== Segment start ==

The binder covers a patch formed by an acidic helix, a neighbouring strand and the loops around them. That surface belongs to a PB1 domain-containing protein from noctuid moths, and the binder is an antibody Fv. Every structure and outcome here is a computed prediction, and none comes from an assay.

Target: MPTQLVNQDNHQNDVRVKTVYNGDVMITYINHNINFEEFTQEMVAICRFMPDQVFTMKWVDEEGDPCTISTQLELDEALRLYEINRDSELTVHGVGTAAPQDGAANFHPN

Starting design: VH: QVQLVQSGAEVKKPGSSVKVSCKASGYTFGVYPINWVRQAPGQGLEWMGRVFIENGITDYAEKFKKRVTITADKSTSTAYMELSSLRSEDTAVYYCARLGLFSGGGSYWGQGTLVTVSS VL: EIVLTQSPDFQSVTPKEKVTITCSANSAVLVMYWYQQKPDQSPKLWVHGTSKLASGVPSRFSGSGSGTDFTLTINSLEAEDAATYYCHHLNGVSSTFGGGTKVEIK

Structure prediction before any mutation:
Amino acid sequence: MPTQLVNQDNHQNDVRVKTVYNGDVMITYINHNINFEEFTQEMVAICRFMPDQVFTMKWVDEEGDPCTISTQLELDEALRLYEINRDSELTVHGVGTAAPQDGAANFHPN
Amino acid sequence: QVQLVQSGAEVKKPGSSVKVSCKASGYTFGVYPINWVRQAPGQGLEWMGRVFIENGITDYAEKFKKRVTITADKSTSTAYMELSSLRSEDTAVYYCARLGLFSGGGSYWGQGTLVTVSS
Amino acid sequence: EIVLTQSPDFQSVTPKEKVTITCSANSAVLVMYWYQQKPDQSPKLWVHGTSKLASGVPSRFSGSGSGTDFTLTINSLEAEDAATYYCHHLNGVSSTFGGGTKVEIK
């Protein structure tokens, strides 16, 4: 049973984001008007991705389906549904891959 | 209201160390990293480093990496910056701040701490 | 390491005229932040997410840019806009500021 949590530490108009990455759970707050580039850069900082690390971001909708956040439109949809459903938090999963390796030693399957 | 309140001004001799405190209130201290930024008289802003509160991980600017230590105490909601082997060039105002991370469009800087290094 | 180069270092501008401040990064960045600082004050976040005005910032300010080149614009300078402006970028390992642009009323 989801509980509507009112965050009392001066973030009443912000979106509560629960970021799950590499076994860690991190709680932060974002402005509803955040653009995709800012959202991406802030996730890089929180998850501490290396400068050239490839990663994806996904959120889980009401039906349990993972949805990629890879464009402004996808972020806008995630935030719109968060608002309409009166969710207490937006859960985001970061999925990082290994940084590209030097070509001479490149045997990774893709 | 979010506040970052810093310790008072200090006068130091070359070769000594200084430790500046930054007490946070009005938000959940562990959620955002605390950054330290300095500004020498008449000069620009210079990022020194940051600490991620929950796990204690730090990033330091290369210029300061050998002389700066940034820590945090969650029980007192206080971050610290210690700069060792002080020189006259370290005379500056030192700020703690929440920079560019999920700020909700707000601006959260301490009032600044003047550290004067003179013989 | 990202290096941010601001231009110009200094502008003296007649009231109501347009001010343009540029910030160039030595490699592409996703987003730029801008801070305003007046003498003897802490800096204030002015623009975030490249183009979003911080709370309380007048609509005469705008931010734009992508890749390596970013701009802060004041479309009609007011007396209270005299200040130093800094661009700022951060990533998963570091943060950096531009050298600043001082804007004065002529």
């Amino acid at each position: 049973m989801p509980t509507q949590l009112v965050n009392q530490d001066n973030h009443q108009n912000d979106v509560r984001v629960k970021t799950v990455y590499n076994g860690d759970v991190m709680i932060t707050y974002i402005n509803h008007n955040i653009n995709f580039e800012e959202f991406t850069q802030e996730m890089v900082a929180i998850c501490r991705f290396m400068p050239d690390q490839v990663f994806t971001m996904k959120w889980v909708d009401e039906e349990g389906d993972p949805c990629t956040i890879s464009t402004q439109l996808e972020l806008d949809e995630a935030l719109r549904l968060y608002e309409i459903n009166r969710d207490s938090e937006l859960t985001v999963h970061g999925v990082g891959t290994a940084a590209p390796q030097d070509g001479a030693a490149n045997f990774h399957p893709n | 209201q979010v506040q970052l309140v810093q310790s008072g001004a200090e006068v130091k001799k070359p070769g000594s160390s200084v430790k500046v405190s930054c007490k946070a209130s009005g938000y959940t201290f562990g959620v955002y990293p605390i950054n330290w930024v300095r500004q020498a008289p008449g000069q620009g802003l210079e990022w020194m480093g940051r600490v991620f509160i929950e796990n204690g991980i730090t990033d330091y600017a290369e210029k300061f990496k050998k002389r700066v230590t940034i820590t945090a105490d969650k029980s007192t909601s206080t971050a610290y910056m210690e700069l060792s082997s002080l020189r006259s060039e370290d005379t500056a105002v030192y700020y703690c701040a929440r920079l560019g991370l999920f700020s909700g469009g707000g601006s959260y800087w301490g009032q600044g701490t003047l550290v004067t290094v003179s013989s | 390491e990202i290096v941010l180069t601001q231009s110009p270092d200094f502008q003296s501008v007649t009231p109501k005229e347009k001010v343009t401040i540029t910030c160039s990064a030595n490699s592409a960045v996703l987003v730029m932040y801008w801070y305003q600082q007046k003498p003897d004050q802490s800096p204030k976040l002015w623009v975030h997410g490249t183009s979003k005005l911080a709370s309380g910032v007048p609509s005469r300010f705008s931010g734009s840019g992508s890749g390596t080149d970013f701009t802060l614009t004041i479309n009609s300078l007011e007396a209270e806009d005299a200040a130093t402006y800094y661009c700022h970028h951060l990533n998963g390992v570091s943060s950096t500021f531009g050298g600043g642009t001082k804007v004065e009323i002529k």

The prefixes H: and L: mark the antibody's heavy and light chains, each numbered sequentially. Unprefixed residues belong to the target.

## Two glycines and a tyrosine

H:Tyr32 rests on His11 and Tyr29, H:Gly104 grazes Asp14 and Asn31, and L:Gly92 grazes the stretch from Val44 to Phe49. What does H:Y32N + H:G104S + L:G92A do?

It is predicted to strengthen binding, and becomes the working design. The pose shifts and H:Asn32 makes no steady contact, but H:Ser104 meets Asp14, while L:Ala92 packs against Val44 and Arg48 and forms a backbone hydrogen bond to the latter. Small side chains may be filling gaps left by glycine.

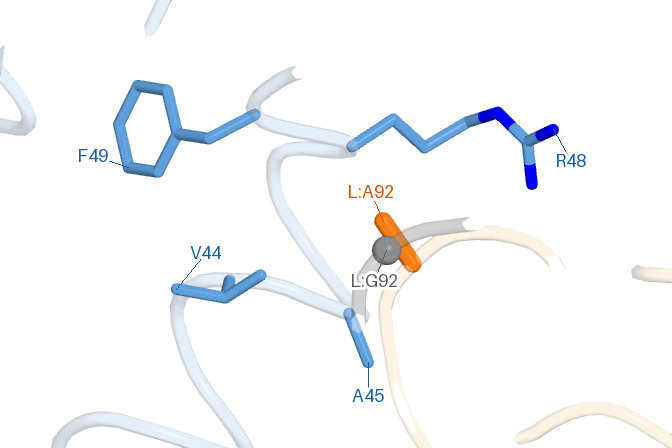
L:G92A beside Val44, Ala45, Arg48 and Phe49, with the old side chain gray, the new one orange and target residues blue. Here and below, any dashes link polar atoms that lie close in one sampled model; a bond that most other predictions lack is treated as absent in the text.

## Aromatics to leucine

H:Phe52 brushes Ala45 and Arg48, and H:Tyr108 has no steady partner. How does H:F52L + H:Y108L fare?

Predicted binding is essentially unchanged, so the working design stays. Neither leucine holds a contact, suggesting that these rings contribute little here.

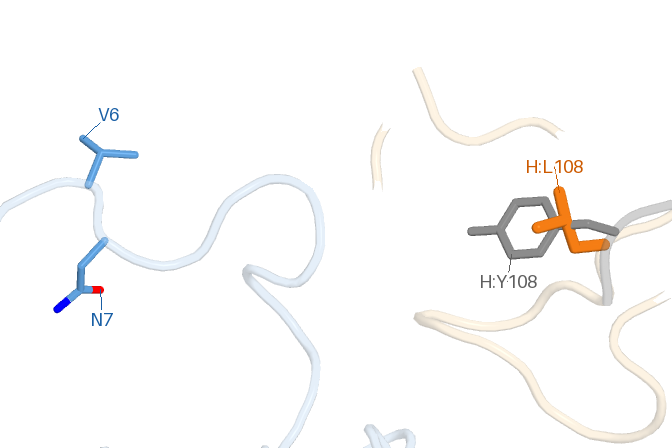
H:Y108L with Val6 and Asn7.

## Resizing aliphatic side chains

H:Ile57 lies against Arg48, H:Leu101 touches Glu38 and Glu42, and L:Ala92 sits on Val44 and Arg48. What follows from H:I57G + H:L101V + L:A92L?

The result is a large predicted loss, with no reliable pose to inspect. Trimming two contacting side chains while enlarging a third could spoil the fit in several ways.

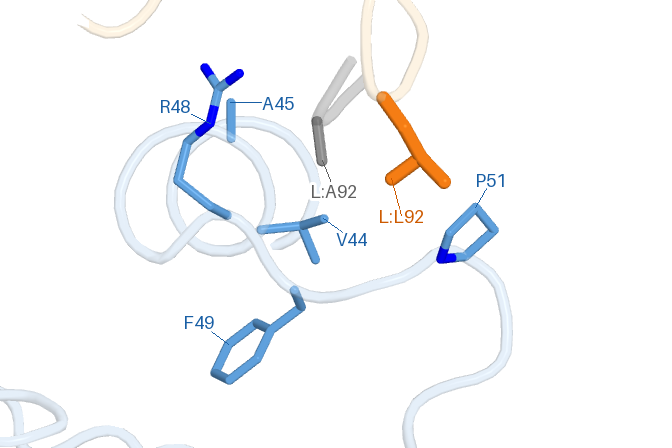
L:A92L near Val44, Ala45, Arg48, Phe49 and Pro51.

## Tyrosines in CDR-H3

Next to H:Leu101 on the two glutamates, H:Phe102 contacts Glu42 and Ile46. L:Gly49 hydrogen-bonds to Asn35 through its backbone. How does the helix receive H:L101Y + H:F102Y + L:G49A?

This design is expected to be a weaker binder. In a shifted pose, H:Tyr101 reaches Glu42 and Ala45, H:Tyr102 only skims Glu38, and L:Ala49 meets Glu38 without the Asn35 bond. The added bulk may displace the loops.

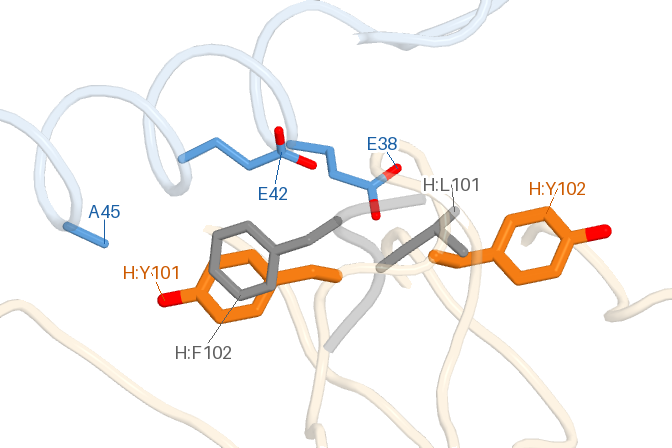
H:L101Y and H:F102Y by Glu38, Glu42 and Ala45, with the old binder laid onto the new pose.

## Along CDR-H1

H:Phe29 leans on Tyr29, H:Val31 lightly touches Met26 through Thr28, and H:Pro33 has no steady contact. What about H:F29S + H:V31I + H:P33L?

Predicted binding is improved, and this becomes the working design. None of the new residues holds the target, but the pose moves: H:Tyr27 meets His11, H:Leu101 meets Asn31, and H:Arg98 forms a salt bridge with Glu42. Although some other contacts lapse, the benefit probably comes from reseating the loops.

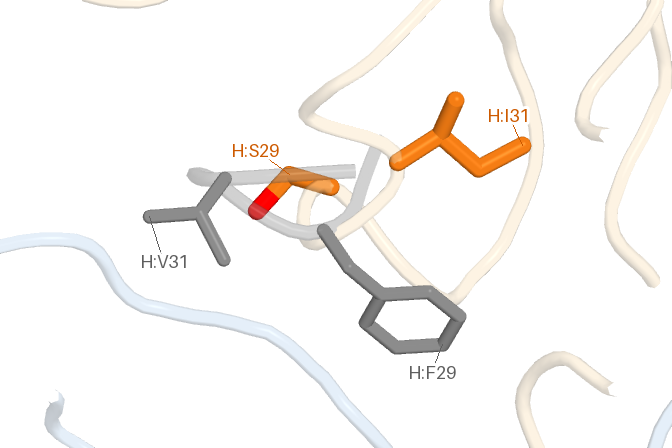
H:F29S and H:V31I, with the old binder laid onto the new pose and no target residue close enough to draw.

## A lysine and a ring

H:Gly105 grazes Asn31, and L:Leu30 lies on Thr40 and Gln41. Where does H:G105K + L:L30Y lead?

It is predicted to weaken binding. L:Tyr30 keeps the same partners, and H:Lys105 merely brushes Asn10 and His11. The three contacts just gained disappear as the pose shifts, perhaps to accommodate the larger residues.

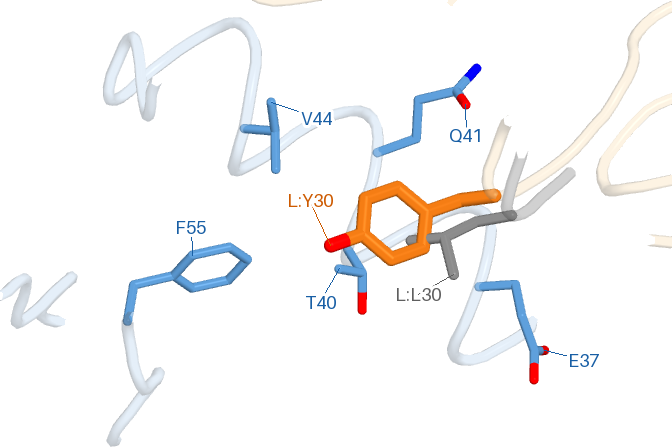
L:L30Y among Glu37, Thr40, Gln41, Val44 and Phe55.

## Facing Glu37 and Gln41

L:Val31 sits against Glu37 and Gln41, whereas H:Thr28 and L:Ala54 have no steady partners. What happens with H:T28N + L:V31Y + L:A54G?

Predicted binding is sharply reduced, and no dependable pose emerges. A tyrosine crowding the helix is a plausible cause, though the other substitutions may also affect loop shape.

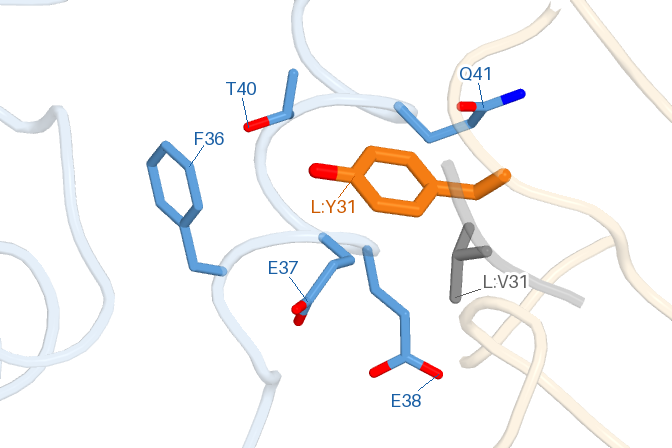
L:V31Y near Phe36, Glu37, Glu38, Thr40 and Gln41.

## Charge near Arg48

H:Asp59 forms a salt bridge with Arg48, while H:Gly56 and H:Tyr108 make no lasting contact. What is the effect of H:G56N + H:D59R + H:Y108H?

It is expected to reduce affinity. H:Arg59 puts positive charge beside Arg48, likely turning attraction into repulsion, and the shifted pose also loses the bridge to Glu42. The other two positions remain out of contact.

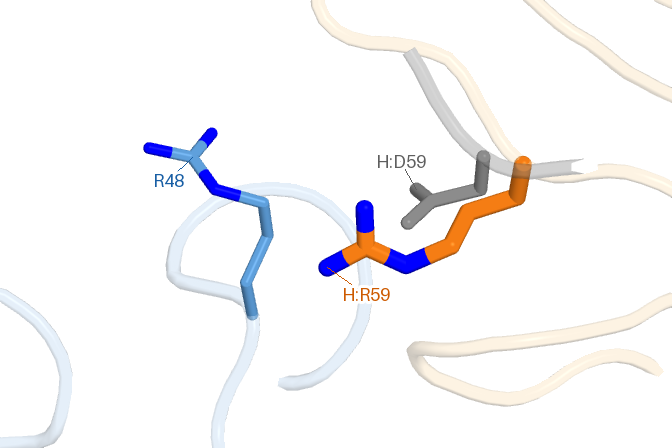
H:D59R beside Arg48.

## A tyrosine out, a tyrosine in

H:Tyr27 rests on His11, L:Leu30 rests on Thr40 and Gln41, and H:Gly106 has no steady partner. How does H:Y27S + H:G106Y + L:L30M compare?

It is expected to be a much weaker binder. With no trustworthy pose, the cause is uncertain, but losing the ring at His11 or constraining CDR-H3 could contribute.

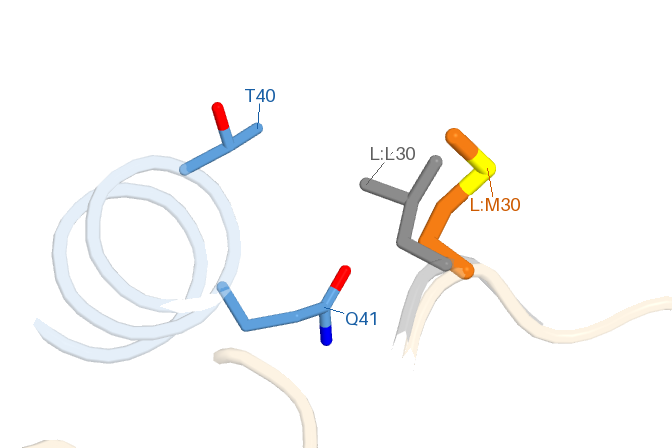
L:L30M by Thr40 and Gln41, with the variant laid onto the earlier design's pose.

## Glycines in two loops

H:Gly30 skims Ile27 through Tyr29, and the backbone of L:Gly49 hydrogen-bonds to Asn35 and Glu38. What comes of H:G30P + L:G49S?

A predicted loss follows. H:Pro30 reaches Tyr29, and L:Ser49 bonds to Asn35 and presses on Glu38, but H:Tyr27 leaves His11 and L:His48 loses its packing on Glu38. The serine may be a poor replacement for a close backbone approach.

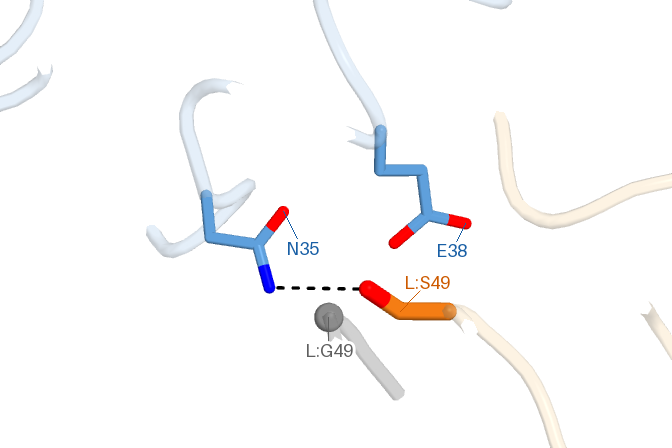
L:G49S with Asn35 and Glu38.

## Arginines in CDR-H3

== Segment end ==

* **What you will do**
Wherever a line contains the string "onto", copy that line from the data.

* **Expected output**
H:L101Y and H:F102Y by Glu38, Glu42 and Ala45, with the old binder laid onto the new pose.
H:F29S and H:V31I, with the old binder laid onto the new pose and no target residue close enough to draw.
L:L30M by Thr40 and Gln41, with the variant laid onto the earlier design's pose.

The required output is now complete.